The approval of Inrebic (fedratinib) for myelofibrosis is the first FDA-approval of a new therapy for myeloproliferative neoplasms in nearly a decade. We at the MPN Research Foundation are thrilled to see more options for people living with myelofibrosis who have long suffered from few options for relief. We hope this approval ushers in a new era with many more new safe and effective options for people living with PV, ET and MF! 

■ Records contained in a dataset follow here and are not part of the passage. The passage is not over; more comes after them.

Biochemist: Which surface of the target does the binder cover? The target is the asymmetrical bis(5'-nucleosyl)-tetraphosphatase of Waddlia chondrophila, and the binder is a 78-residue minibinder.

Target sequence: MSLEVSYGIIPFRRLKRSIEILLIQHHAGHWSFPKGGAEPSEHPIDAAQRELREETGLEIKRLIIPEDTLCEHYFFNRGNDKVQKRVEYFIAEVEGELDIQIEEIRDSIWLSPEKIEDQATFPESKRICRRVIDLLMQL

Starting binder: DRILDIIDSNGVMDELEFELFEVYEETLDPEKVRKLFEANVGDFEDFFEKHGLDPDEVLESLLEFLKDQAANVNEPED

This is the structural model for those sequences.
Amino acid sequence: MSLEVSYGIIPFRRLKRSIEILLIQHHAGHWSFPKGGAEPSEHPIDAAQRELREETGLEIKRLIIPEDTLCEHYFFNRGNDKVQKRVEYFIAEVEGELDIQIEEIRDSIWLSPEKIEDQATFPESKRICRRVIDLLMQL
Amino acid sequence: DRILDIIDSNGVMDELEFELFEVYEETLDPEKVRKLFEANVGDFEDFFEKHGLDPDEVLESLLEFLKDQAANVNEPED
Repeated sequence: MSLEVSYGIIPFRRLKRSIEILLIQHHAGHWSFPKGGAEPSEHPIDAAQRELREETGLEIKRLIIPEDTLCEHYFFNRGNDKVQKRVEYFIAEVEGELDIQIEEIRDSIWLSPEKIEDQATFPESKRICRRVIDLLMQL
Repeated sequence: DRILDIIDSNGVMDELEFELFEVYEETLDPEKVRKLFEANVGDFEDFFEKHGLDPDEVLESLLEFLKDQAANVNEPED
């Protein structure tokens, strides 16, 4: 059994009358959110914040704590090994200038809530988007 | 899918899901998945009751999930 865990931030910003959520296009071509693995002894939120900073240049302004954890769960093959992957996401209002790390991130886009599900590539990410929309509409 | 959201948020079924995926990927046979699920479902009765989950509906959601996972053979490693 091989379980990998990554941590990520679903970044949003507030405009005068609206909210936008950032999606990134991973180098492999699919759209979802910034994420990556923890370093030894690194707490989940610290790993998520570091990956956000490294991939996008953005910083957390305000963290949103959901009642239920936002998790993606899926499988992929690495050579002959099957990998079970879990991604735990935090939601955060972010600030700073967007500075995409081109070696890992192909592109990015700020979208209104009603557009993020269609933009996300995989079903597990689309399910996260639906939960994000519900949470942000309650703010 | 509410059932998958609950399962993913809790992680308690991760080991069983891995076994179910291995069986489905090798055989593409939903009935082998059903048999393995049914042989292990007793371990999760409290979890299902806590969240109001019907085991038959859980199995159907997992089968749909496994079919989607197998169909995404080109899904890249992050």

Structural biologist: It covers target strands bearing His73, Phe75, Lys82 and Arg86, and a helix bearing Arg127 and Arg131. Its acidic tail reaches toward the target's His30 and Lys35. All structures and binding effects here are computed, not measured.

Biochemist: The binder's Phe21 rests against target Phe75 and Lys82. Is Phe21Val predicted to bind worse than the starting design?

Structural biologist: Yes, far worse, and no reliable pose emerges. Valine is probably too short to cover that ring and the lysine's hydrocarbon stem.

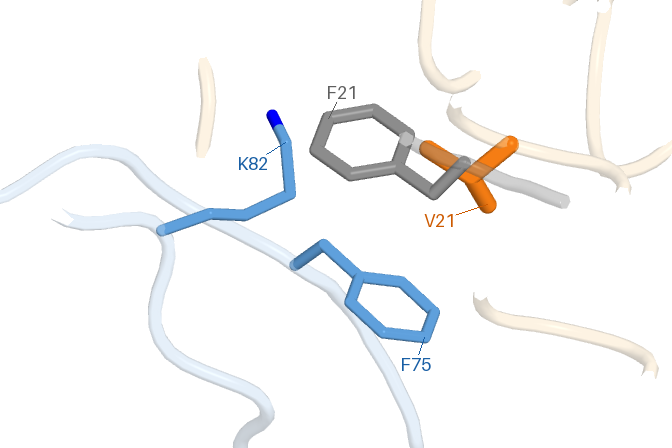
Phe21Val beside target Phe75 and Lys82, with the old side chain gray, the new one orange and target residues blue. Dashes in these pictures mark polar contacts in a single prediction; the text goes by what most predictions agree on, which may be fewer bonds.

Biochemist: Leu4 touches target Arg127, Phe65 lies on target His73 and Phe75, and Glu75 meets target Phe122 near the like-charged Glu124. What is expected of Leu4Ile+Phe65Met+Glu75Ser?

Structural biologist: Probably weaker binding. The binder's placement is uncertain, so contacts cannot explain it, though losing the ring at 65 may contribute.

INREBIC® (fedratinib) is indicated for the treatment of adult patients with intermediate-2 or high-risk primary or secondary (post-polycythemia vera or post-essential thrombocythemia) myelofibrosis (MF). The endpoints focused on spleen size reduction and symptom relief. It is an oral kinase inhibitor with activity against wild type and mutationally activated Janus Associated Kinase 2 (JAK2) and FMS-like tyrosine kinase 3 (FLT3). Abnormal activation of JAK2 is associated with myeloproliferative neoplasms, including myelofibrosis and polycythemia vera. According to Celgene, INREBIC does more to inhibit the JAK2-selective mutation than the other JAK family members JAK1, JAK3, and TYK2. 

Fedratinib will be marketed by the name Inrebic. It has a complicated history including being put on clinical hold by the FDA after cases of Wernicke’s encephalopathy were discovered. Inrebic (Fedratinib) was resurrected by the original creator – John Hood – after hearing from patients who had been on the study who had benefited from the drug. It was taken under Celgene’s wing, who worked with FDA to understand the data previously collected before the trial was put on hold, and ensure that the drug was safe and efficacious before issuing this approval. 

You can read more about the approval in Celgene’s press release. Please be sure to discuss any questions about your diagnosis or appropriate treatment options with your physician and healthcare team. We will share more information including about pricing of the drug and any financial assistance programs as details become available.